##### Data for the task #####
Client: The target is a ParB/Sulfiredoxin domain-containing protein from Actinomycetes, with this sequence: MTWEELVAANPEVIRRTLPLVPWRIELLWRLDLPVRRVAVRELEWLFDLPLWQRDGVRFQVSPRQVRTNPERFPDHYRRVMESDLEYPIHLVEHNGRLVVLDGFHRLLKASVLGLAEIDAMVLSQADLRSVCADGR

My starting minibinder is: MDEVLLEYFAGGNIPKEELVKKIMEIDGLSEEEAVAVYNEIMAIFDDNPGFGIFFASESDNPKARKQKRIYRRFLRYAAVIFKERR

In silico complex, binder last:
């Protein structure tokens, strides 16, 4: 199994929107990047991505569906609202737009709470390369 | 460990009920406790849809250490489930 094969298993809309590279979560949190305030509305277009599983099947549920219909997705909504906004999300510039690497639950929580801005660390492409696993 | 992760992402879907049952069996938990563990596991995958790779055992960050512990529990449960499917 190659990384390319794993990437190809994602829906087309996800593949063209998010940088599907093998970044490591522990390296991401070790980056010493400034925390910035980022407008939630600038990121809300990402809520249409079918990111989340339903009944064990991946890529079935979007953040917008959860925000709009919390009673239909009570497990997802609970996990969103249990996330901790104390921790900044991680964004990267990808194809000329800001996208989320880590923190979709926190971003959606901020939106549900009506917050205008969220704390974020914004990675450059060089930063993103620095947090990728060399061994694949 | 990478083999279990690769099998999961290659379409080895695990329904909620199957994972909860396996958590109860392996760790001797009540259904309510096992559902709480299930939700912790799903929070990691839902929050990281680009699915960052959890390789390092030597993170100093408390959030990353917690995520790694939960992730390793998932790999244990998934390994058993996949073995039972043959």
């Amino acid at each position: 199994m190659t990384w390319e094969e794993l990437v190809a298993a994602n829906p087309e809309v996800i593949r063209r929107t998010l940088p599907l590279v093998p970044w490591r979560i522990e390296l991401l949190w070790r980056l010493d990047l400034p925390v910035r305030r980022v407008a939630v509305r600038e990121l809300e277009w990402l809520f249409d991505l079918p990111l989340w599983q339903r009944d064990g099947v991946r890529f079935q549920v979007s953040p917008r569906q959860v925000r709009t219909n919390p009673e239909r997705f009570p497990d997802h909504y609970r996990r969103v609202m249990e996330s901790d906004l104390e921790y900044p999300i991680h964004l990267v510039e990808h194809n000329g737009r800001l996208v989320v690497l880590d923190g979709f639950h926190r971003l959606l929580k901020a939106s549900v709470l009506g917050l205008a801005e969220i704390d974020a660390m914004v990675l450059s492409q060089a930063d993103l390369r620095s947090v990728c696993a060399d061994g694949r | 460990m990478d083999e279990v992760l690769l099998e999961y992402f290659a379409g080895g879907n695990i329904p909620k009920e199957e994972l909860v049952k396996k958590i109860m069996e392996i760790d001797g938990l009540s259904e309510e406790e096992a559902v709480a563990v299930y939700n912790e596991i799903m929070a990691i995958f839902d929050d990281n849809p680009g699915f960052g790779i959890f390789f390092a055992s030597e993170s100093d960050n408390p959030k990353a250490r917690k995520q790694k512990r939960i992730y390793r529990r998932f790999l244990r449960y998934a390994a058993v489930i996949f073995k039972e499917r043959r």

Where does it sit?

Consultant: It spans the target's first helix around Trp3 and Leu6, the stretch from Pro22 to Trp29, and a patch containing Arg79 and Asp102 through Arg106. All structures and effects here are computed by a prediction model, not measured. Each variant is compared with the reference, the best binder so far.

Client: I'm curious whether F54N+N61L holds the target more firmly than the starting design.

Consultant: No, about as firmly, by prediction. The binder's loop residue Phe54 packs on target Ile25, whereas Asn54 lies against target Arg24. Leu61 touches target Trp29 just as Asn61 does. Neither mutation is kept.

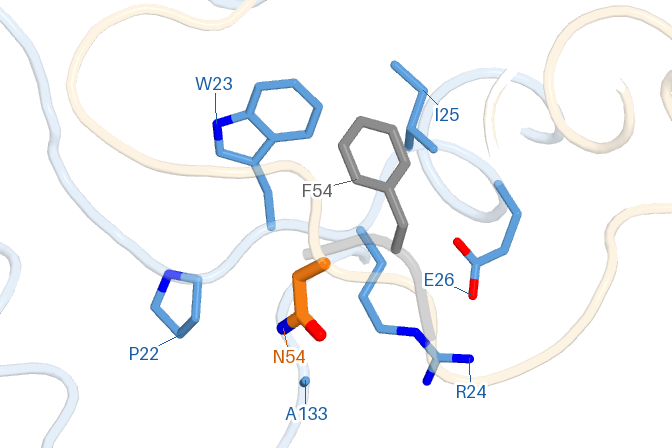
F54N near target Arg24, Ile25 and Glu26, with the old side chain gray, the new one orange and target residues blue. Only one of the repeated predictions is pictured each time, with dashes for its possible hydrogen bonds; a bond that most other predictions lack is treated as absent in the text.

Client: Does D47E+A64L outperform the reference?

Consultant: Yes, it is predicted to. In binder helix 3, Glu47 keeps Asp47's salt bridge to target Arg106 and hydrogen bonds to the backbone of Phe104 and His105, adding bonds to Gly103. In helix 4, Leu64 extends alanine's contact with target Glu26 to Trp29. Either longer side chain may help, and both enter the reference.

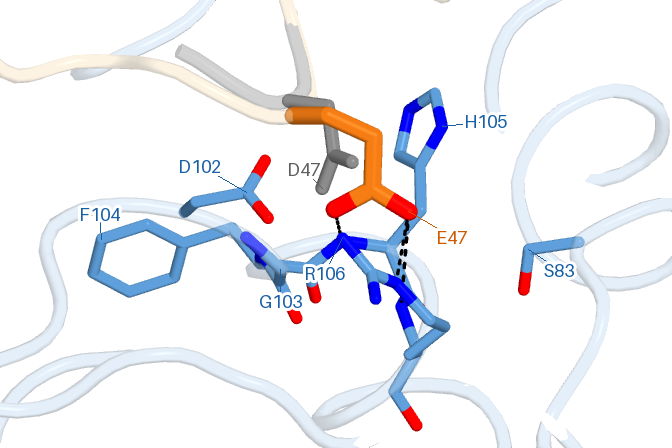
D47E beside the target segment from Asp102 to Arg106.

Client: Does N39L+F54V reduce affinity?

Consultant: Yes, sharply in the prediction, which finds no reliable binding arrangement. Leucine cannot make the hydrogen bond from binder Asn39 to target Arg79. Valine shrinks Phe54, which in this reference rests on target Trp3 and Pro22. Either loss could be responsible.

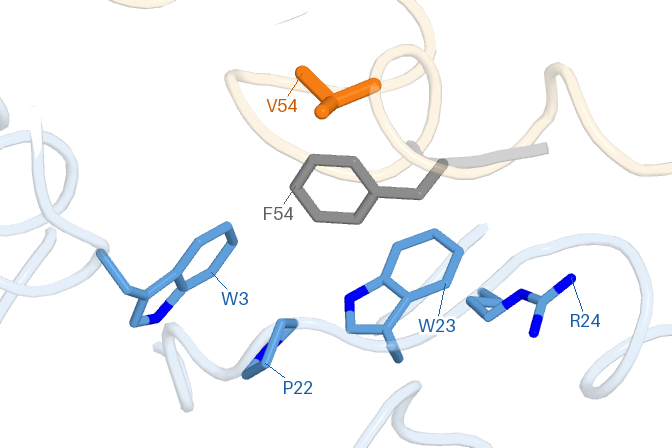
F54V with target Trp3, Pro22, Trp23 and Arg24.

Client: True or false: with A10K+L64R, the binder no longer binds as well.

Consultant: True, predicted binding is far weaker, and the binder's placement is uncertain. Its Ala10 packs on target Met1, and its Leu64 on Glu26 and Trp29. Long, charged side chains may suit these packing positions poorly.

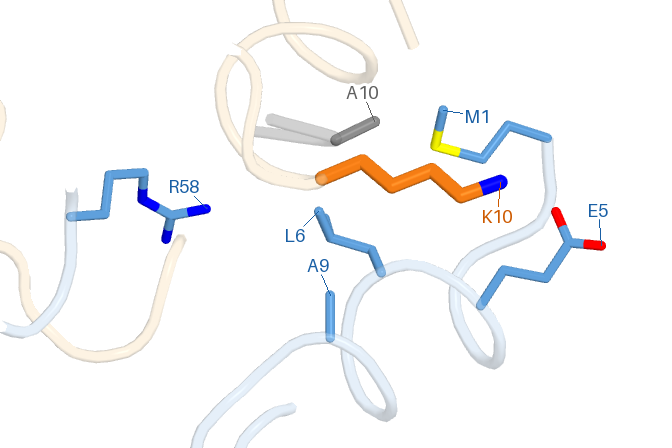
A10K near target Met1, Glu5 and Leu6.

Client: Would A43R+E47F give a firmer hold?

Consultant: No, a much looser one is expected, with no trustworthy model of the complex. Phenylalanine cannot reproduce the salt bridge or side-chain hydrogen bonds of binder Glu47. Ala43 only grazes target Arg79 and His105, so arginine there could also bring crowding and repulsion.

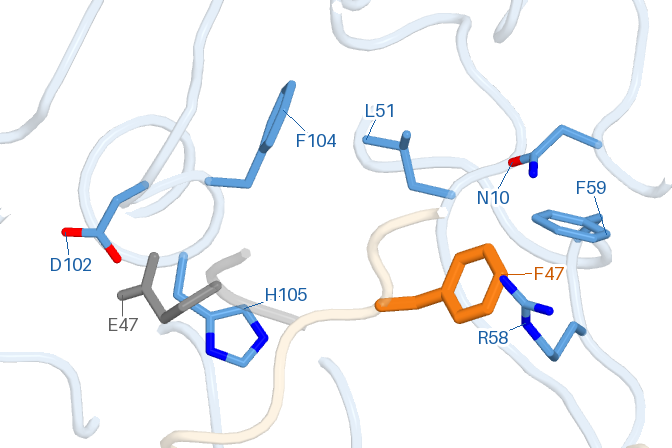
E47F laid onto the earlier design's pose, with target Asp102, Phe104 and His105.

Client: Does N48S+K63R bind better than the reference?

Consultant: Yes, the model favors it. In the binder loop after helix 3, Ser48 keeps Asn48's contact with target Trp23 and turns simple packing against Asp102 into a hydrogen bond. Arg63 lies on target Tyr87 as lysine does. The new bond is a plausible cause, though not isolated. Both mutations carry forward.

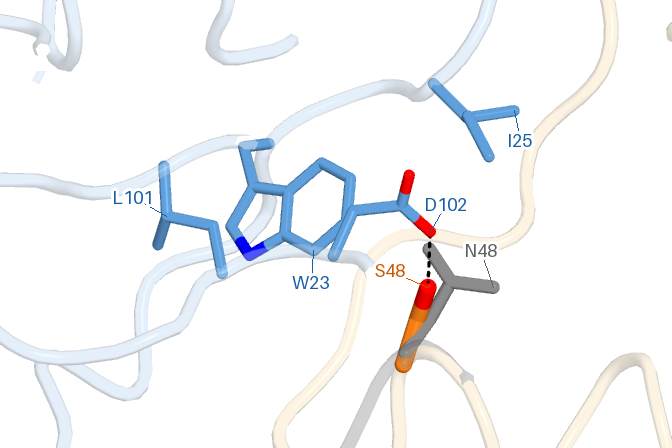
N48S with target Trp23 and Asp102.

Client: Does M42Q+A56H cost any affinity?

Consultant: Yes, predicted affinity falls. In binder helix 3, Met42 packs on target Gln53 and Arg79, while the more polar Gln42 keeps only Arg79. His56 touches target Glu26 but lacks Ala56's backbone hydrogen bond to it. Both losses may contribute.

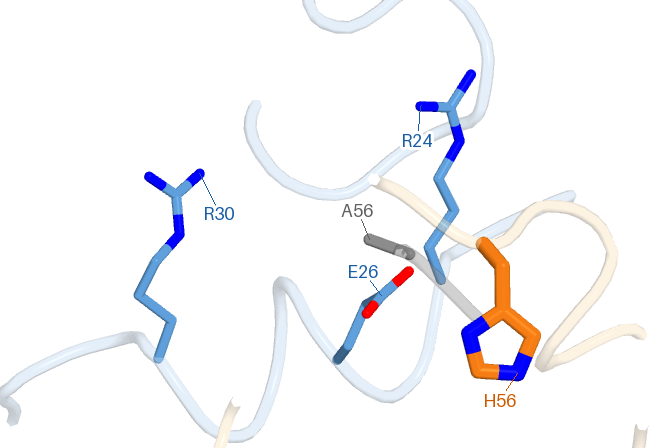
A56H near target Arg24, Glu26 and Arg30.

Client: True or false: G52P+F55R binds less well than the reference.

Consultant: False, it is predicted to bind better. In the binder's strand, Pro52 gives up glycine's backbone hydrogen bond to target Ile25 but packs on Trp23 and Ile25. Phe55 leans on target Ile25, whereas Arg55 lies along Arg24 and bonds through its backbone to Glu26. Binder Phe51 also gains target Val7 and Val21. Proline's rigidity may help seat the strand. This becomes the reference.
#####
About this exercise >>
Everything from the line with "Consultant: Yes, the" through the line with "Client: Does M42Q+A56H cost any affinity?" in the material above should be transcribed exactly, except the pictures.

Answer section >>
Consultant: Yes, the model favors it. In the binder loop after helix 3, Ser48 keeps Asn48's contact with target Trp23 and turns simple packing against Asp102 into a hydrogen bond. Arg63 lies on target Tyr87 as lysine does. The new bond is a plausible cause, though not isolated. Both mutations carry forward.

N48S with target Trp23 and Asp102.

Client: Does M42Q+A56H cost any affinity?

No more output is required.